Data is the fuel of Internet of Things

Mark Re of Seagate looks to the future of data. IoT and other topics will lead to a dramatic increase in the amount of data.

Large Data in Internet of things

By 2025, the amount of data produced worldwide is expected to increase tenfold, analysts from IDC and Seagate believe. (Image: Seagate)

Current technologies are undoubtedly very impressive. Above all because they are becoming more and more adaptable and adaptable. This is particularly evident in the Internet of Things (IoT).
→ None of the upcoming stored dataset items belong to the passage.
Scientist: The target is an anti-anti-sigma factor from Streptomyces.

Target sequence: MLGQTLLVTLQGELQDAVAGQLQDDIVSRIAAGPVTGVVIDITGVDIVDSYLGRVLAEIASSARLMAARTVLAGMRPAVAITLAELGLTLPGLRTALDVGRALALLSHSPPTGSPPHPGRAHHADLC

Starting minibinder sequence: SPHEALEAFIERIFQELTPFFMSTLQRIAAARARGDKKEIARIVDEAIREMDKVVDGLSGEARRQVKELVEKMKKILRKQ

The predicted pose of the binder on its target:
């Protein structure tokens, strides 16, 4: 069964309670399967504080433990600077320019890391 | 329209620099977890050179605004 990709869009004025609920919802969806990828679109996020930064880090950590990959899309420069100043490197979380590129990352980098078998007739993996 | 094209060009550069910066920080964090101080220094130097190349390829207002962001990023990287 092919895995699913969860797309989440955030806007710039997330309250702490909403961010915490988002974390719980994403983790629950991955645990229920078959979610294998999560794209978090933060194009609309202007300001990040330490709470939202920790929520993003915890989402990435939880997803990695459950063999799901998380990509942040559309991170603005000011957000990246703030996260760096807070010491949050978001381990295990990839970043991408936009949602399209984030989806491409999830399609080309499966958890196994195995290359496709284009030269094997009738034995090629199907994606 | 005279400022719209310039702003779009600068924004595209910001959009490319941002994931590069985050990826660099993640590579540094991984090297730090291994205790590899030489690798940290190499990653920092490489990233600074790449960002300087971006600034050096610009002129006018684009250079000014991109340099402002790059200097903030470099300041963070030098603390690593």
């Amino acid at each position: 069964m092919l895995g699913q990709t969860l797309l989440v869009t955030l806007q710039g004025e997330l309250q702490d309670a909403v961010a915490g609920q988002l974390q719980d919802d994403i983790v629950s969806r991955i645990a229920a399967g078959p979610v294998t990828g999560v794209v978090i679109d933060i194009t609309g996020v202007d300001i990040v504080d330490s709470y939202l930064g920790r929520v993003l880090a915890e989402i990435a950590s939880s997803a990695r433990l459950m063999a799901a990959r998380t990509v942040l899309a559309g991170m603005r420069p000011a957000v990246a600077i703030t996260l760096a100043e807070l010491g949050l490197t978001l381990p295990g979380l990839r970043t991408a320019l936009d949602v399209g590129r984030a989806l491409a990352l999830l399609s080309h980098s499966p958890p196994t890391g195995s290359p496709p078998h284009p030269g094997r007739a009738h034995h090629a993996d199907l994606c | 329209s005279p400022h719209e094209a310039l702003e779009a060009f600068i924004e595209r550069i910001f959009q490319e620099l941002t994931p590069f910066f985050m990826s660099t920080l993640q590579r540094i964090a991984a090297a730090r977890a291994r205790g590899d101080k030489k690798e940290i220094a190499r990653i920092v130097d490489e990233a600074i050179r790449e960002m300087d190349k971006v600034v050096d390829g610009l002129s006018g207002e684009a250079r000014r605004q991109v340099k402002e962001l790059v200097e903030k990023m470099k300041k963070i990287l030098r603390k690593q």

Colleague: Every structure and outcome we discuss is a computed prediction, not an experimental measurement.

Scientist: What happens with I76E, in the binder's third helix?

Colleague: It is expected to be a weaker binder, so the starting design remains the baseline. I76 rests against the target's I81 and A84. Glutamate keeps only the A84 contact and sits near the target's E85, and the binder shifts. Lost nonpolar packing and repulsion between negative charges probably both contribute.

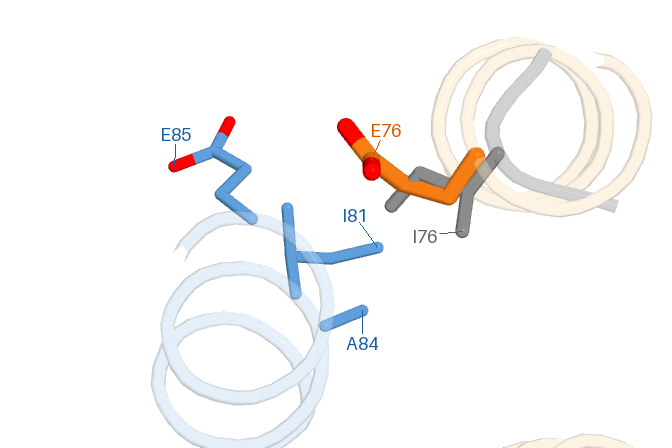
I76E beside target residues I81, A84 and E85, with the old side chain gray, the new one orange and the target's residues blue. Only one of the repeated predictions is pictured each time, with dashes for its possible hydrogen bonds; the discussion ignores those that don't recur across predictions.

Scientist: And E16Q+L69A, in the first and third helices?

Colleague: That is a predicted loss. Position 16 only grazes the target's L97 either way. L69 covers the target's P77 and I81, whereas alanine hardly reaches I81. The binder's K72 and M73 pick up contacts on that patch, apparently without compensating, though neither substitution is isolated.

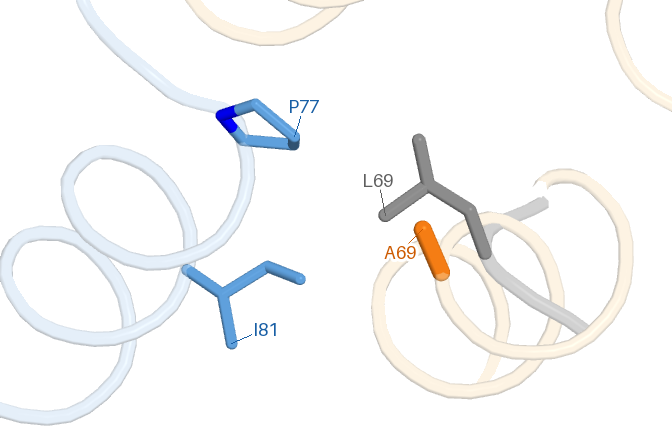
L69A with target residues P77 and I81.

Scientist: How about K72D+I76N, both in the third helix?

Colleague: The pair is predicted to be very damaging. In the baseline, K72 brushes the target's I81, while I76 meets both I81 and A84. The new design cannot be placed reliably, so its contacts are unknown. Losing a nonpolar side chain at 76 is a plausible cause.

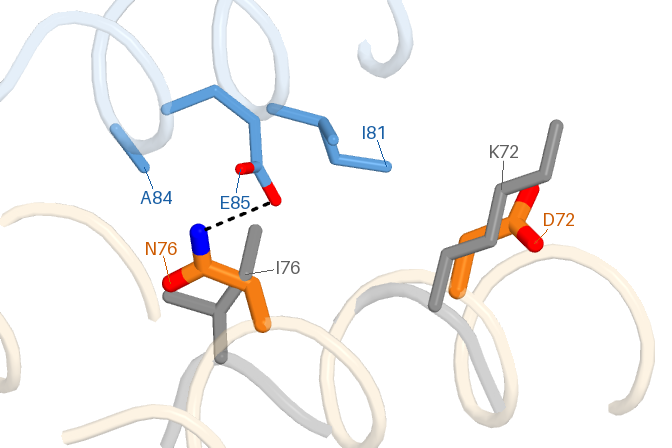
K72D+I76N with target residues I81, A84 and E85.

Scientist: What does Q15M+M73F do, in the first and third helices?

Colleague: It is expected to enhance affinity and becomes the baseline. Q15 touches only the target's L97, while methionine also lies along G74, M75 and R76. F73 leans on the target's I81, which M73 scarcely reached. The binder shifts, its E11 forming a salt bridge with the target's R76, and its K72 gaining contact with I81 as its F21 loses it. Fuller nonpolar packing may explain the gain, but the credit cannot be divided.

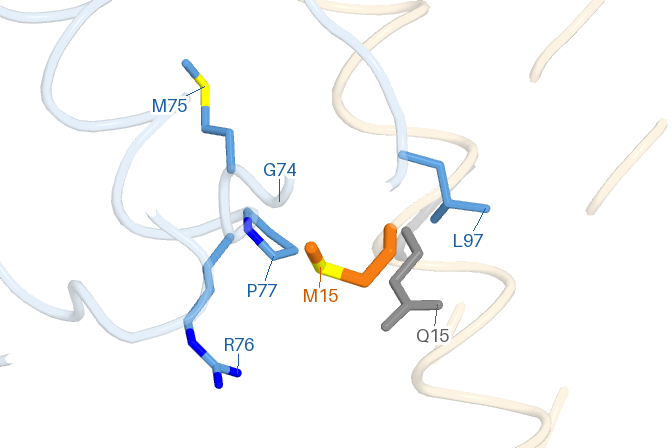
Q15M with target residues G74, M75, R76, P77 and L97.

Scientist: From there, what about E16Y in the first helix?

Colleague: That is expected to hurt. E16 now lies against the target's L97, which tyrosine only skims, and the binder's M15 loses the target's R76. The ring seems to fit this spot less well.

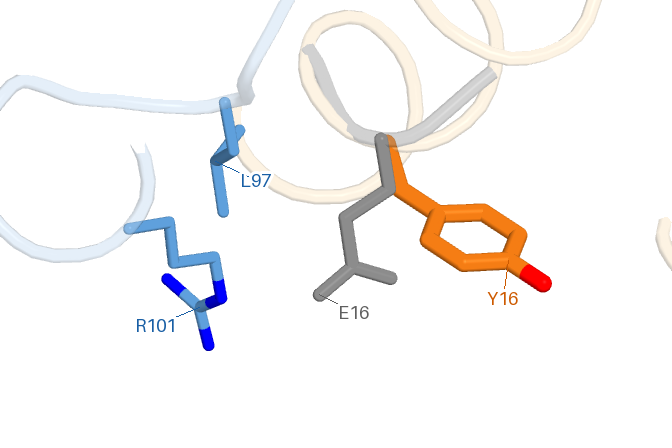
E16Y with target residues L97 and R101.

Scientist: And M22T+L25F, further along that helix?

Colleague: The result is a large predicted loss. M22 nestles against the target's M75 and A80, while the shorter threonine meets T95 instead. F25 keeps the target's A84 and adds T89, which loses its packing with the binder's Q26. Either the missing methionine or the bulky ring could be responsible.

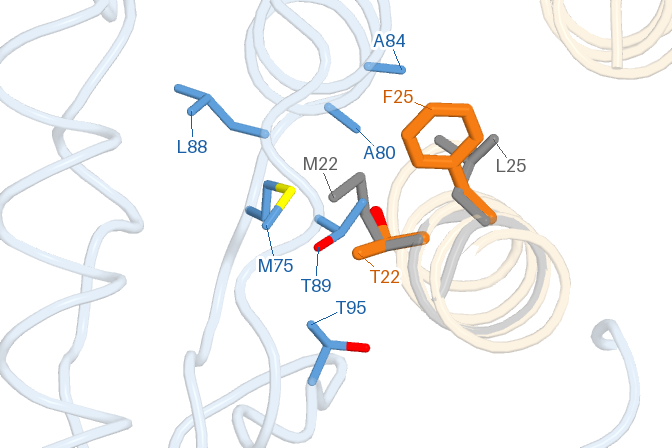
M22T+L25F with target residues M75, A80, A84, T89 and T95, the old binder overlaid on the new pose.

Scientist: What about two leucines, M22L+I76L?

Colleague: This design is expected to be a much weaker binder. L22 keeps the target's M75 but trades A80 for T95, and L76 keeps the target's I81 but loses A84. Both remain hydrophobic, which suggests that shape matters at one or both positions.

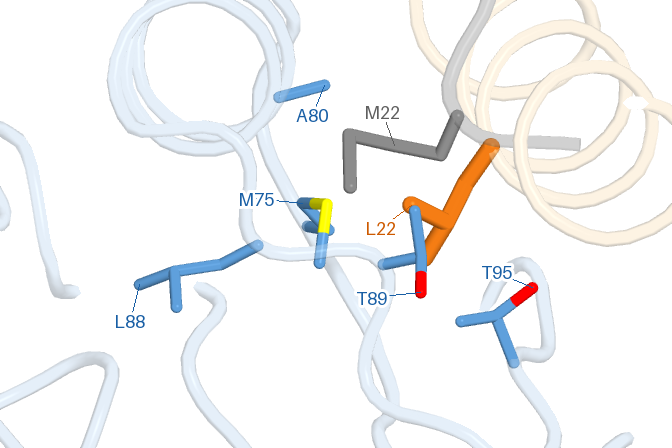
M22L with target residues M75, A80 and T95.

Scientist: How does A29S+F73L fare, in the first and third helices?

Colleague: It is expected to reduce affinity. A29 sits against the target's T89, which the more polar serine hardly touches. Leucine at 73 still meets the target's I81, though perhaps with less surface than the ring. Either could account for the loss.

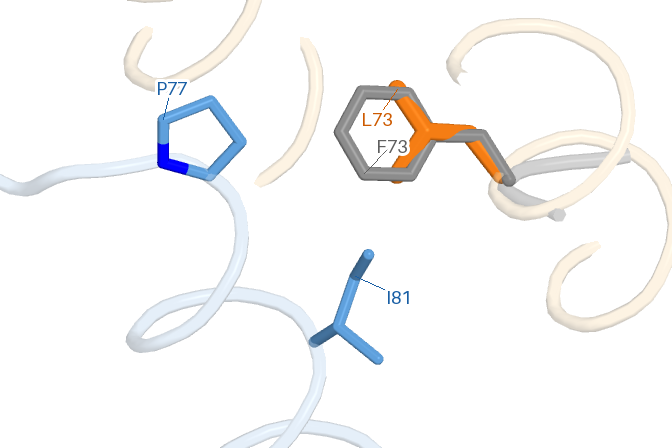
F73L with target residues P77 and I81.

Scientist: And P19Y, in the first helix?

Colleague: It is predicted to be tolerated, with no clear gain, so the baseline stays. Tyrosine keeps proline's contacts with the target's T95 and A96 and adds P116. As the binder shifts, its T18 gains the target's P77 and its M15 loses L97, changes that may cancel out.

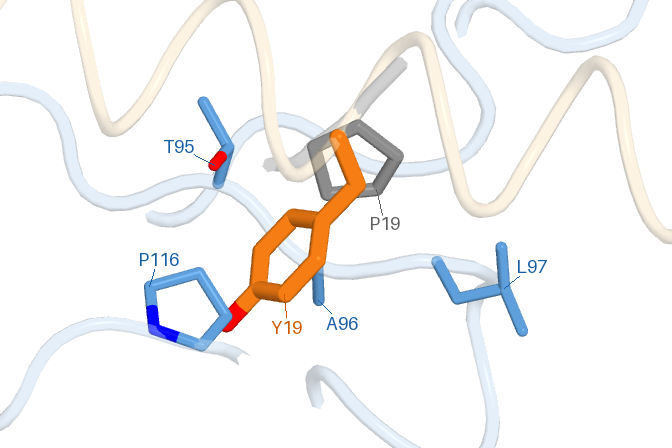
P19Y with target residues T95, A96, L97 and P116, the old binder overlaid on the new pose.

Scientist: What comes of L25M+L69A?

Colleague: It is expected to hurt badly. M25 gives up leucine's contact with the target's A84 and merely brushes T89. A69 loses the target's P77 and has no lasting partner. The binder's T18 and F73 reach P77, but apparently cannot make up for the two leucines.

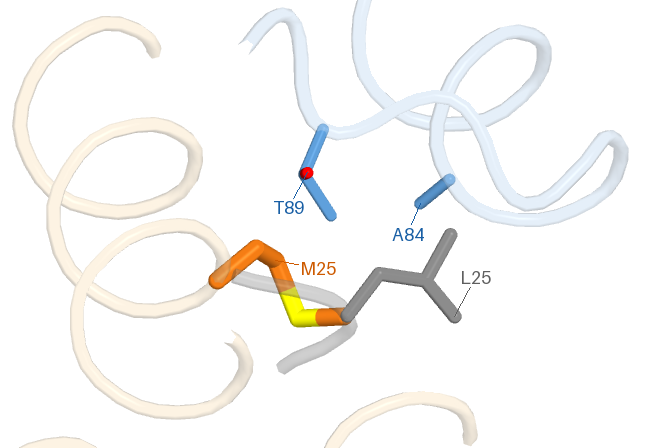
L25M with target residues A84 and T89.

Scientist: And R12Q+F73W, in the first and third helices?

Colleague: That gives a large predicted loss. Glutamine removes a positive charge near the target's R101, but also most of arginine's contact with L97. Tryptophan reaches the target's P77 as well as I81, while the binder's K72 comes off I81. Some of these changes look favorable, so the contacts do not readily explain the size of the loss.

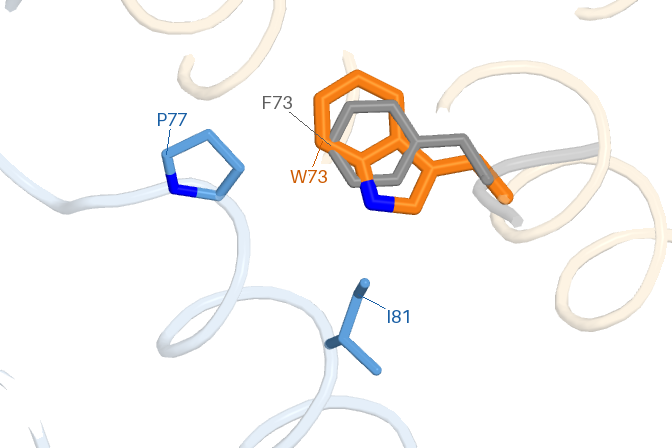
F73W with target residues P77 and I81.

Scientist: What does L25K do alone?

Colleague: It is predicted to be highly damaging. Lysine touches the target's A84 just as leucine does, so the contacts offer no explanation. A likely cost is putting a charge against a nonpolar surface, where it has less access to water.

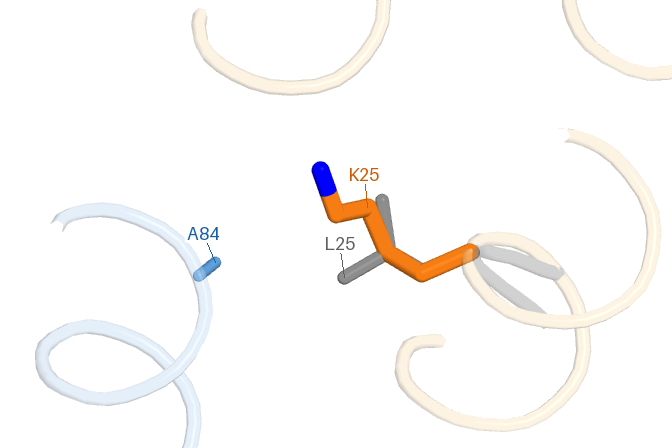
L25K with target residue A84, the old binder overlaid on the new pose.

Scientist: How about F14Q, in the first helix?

An enormous network of interconnected objects that uses real-time data to significantly influence and change our lives.

Example of autonomously driving cars: If a pothole appears on the street or a detour, this is registered by the car’s systems. These not only inform the driver, but also – via the cloud – other road users or self-driving vehicles. This is exactly what happens when machine learning meets the IoT – all underpinned by real-time information.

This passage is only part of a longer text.